I don't see it as victim blaming so much as a very common - and very selfish - behavior. For want of a better description, I'll call if responsibility shifting.

What can someone else do to solve the problem, so that I don't have to change my behavior?

If people walking used crosswalks, it wouldn't matter if I speed, or roll through right turns on red, or whatever.

Yes, people who walk or bike accept some risk when using a road or street, but that risk is imposed by people in motor vehicles and too I often exacerbated by poor street design.

A question I would purpose to the city of Albany is why the red lights on certain streets are not coordinated for more efficient travel? Take for example the stretch of Washington Ave starting around Lark heading toward the Capitol I almost always hit each of those red lights. I feel this encourages speeding to try to make the next green light. Most times no matter how fast you go, you end up having to hard break at the next red light. If Albany could take lesson from NYC they would coordinate these lights so that if you go the speed limit, you would hit each one as it turns green.

Interesting statistics - nationwide, not local, but probably still somewhat close:
36% of drinking age (16-85) killed pedestrians were above 0.08. 25% of casualties in 16-20 age group, and almost 50% for 21-55 were under influence.

LC, sorry, but at its essence, this is victim blaming. I'm not excusing reckless walking behavior, but the fact that this is the major focus,*on a post about designing roads so cars are less likely to be so dangerous* illustrates just how misplaced (y)our priorities are. As I've said repeatedly, the only close calls I've had so far in Albany were while legally crossing in a crosswalk with the green light. I cannot be outside for even a few minutes anywhere in the city without seeing grossly negligent driving behavior. This is the problem. Not those mostly theoretical people crossing the street between parked cars in the middle of the night right in front of you, who are only putting themselves in danger.

Let's keep the focus on designing roads to tame the increasingly overwhelming proportion of dangerous drivers instead of only on the occasional reckless pedestrian.

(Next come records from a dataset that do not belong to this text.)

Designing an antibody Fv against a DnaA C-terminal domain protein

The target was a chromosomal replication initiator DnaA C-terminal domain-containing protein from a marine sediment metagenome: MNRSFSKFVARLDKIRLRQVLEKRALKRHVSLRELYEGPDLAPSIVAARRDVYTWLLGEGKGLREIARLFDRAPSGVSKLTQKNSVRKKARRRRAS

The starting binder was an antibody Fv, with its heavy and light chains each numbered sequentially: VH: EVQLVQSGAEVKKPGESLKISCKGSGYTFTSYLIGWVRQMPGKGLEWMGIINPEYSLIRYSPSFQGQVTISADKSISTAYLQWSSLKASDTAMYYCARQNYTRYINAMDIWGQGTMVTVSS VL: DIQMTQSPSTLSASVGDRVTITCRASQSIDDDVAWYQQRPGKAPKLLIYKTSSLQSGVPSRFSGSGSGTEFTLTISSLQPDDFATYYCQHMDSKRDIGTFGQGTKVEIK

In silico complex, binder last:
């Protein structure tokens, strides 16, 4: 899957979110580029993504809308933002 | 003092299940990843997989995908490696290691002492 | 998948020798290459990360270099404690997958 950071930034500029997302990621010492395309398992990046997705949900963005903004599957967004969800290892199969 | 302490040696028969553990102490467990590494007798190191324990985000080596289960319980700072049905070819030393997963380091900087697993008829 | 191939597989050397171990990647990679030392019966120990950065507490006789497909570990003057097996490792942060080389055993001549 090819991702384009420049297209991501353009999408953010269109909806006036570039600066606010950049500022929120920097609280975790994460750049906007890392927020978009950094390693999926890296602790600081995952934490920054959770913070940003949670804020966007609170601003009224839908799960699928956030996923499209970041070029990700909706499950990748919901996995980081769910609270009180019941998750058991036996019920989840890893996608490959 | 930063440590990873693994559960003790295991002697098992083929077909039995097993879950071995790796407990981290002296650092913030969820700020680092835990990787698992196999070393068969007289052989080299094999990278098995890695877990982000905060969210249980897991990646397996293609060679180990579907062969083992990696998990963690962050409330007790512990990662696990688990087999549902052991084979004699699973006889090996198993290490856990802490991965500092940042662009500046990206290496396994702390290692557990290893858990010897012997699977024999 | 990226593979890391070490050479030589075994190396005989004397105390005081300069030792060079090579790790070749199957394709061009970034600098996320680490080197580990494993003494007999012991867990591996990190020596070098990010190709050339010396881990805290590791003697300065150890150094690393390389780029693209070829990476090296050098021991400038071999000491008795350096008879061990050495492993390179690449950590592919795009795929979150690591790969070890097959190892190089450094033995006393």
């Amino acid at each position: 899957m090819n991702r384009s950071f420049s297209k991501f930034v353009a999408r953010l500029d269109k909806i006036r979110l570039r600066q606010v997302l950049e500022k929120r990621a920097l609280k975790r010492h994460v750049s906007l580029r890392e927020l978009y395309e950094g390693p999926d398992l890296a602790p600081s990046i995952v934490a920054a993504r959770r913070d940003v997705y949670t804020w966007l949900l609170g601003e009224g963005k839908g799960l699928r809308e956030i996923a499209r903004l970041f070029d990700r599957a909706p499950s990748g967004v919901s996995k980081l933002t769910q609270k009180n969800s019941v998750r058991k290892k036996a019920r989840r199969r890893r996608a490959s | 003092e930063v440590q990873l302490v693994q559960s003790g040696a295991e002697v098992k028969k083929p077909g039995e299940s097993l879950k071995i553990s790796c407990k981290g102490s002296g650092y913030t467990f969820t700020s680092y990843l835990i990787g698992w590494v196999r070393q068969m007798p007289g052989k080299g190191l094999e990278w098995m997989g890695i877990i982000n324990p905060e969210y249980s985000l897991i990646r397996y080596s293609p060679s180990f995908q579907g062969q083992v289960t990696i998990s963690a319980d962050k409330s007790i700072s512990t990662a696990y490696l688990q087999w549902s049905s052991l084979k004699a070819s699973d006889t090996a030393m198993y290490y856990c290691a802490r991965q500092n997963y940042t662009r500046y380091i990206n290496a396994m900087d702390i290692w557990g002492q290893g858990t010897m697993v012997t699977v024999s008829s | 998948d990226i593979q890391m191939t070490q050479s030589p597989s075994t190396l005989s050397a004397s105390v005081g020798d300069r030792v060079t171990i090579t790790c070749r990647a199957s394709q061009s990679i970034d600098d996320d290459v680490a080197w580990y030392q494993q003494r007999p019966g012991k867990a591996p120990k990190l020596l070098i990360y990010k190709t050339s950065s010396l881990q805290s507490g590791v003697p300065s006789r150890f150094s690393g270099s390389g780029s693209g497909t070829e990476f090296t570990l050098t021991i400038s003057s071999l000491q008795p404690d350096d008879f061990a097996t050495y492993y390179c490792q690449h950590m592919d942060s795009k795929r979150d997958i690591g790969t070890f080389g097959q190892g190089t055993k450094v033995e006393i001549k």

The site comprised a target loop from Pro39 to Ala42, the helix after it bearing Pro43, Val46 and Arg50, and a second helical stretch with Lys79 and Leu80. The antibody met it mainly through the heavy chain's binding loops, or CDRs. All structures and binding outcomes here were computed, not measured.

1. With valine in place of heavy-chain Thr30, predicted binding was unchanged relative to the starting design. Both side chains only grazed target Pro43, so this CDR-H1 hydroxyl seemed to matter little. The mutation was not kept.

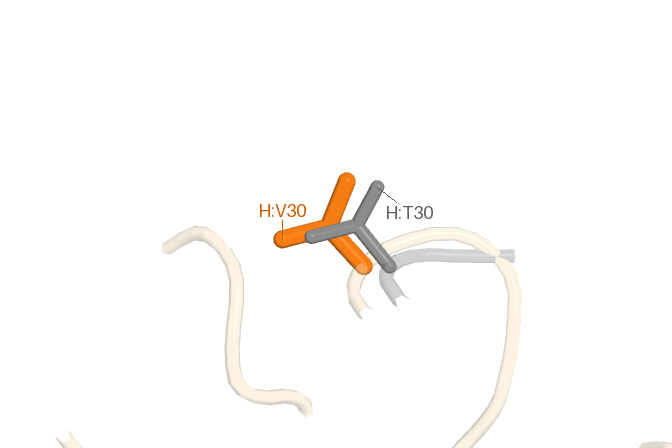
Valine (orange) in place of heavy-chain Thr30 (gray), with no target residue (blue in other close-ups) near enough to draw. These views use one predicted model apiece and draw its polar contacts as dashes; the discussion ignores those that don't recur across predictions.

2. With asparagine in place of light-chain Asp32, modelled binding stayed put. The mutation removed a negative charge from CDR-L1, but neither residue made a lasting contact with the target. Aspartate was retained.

And on that note, I love the focus on Central Ave between Henry Johnson and N. Allen. There are effectively two Central Avenues and N. Allen is an appropriate boundary between the two. To the west is the strip mall based high-speed arterial and to the east is, with the exception of the road design, a walkable urban avenue of the sort you'd find in the northern neighborhoods of Manhattan. I'd love to see a road diet on this stretch, with protected bike lanes of the sort that sadly were not included on Madison. As it is, the street communicates to drivers that their cars are all that matters, and those people walking around are an afterthought.

Also, in perhaps an even more obvious case, Washington Ave between Lark and Brevator should not exceed one lane in each direction, though you could certainly justify a central turn lane. A 4-3 road diet is perfect for this street, possibly even more so than Central.

Two important points were brought up in this article, the first being that simply enforcing our current laws is not working and changes to design standards [and current laws] are hard to implement because of how they are perceived by drivers.

In order to make our streets safer and more accessible for all users, we need to begin viewing road design and use through a different lens. In Troy, Capital Roots and Transport Troy created a Complete Streets ordinance that was voted second best in the nation by Smart Growth America. This duo has been implementing well-known practices like increasing bike lanes in the city along with innovative ideas like Creative Crosswalks in order to bring attention to bicyclists and pedestrians on the road and change the current conception that roads are solely for drivers.

Too often drivers object to the creation of more complete streets because it’s seen as an attack on the driving community. When roads are properly designed, however, the reality is that everyone is safer and able to travel more freely. Roads become less congested and travel times between two points decrease, which benefits drivers as much as cyclists and pedestrians.”